On 4 August 2024, Jayaweera was announced as the presidential candidate of the Sarvajana Balaya in the 2024 Sri Lankan presidential election. The Sarvajana Balaya was a political alliance led by Jayaweera consisting of the Jathika Nidahas Peramuna, Pivithuru Hela Urumaya, Mawbima Janatha Pakshaya, the Democratic Left Front, the Communist Party of Sri Lanka and the Independent MP’s Forum. Jayaweera submitted nominations from the Communist Party to contest under the "star" symbol.

Jayaweera finished in sixth place in the first round, winning 122,396 votes.

Jayaweera contested the 2024 parliamentary election from the Gampaha district, but failed to secure a seat. However, he entered parliament through the only national list seat his party gained at the election.

==Controversies==
In 2011, District Judge of Colombo issued an enjoining order against Shan Wickremesinghe, TNL TV chairman and brother of former president Ranil Wickremesinghe, and one of his directors preventing them from defaming Dilith Jayaweera on a local radio channel Isira Radio. The order was given consequent to action filed by Dilith Jayaweera against Shan Wickremesinghe and his co-host for defamatory comments made on a radio show. Jayaweera also sent the BBC Sinhala service a letter of demand for defamation for carrying a story on the subject.

In 2015, one notable incident was his investigation for stock market manipulation through pump-and-dump schemes by the Financial Crimes Investigation Division (FCID). But nothing has been proven yet.

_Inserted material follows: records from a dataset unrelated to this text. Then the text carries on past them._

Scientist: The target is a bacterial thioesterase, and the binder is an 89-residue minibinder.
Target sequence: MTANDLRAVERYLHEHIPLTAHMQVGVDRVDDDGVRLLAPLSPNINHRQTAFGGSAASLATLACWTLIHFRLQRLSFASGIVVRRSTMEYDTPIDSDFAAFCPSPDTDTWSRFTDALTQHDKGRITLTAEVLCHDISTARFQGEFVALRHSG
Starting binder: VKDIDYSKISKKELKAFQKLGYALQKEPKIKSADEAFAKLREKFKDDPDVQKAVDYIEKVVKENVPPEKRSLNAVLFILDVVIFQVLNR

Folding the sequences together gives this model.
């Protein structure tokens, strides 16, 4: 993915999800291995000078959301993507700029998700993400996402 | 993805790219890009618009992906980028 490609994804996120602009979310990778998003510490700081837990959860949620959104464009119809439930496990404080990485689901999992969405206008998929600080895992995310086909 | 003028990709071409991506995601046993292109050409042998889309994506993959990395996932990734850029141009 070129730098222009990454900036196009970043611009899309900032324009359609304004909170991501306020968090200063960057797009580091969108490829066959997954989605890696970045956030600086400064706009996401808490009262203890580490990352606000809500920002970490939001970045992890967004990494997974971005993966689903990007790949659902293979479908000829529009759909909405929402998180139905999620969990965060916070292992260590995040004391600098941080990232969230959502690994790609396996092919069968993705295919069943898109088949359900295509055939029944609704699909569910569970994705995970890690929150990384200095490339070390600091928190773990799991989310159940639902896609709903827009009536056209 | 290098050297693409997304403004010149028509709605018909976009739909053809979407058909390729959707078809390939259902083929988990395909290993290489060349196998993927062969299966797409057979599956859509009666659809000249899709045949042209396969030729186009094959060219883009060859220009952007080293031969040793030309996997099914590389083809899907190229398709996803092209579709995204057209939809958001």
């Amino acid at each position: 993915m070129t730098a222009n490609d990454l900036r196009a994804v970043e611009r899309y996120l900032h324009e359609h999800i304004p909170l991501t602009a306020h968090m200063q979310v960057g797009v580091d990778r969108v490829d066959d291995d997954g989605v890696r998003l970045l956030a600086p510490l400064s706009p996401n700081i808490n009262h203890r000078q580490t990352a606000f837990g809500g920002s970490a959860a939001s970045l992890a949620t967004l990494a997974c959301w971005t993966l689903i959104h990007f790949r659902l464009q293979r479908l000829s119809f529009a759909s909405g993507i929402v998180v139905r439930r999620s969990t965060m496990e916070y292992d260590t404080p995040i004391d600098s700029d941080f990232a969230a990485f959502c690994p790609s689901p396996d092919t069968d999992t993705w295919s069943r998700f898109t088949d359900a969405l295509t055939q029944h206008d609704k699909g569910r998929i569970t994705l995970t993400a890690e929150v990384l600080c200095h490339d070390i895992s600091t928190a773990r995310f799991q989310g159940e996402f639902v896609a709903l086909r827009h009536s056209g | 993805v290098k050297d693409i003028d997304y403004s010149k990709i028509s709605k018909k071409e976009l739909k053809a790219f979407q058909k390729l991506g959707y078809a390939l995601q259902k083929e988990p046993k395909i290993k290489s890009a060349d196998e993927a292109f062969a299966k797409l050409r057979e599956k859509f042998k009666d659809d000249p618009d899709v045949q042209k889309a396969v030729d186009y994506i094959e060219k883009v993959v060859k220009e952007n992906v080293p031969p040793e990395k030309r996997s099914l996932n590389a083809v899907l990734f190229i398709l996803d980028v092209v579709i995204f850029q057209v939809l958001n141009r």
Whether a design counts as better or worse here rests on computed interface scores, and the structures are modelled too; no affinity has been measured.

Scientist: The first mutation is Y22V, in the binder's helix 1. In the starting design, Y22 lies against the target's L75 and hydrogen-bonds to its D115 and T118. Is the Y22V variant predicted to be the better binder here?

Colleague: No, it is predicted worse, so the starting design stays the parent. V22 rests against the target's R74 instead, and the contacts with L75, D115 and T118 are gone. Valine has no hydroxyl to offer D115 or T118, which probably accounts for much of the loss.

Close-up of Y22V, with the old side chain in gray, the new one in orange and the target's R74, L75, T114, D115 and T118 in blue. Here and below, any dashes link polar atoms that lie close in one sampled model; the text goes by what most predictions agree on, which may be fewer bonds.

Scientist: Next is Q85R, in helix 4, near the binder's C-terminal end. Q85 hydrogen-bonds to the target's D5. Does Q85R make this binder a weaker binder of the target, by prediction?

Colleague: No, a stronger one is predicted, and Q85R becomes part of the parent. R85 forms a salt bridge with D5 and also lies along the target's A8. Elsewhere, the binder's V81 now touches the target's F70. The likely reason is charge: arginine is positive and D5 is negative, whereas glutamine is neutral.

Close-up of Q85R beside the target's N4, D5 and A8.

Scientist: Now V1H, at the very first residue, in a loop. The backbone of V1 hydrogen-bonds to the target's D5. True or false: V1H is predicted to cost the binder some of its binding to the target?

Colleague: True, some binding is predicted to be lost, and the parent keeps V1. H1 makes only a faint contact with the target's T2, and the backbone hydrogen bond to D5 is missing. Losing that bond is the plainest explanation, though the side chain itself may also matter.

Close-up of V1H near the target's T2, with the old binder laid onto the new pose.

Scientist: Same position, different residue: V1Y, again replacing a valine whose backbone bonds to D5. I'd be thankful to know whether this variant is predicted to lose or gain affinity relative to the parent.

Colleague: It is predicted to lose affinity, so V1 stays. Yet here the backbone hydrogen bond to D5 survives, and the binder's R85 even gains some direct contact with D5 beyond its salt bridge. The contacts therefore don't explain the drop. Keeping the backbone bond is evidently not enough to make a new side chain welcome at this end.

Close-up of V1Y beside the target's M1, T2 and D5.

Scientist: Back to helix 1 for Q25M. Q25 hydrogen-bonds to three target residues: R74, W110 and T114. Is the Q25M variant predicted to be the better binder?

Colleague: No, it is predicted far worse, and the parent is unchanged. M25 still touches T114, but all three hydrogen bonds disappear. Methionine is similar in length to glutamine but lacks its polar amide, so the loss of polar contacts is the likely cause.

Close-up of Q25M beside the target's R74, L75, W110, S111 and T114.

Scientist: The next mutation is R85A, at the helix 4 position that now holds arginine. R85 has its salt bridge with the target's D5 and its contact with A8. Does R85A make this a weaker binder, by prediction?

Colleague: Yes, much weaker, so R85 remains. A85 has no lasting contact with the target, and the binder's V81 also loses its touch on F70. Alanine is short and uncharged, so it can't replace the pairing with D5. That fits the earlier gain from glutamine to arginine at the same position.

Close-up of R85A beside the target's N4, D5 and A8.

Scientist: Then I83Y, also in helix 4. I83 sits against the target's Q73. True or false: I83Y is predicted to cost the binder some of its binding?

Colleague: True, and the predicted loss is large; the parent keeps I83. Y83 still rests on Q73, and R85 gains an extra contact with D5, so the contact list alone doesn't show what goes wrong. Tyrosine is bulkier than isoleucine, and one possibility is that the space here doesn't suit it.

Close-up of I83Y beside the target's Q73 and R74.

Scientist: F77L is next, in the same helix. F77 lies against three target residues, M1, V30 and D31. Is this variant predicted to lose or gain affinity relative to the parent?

During the COVID-19 pandemic, there was significant controversy and criticism regarding the profits made from COVID-19 test kits distributed by George Steuart Health, Jayaweera's company. Critics, including members of the Buddhist clergy, claimed that the company made excessive profits by selling the test kits at high prices to private hospitals. Jayaweera responded to the accusations by going to courts to prevent coverage of the incident by News First, claiming to be a victim of defamation.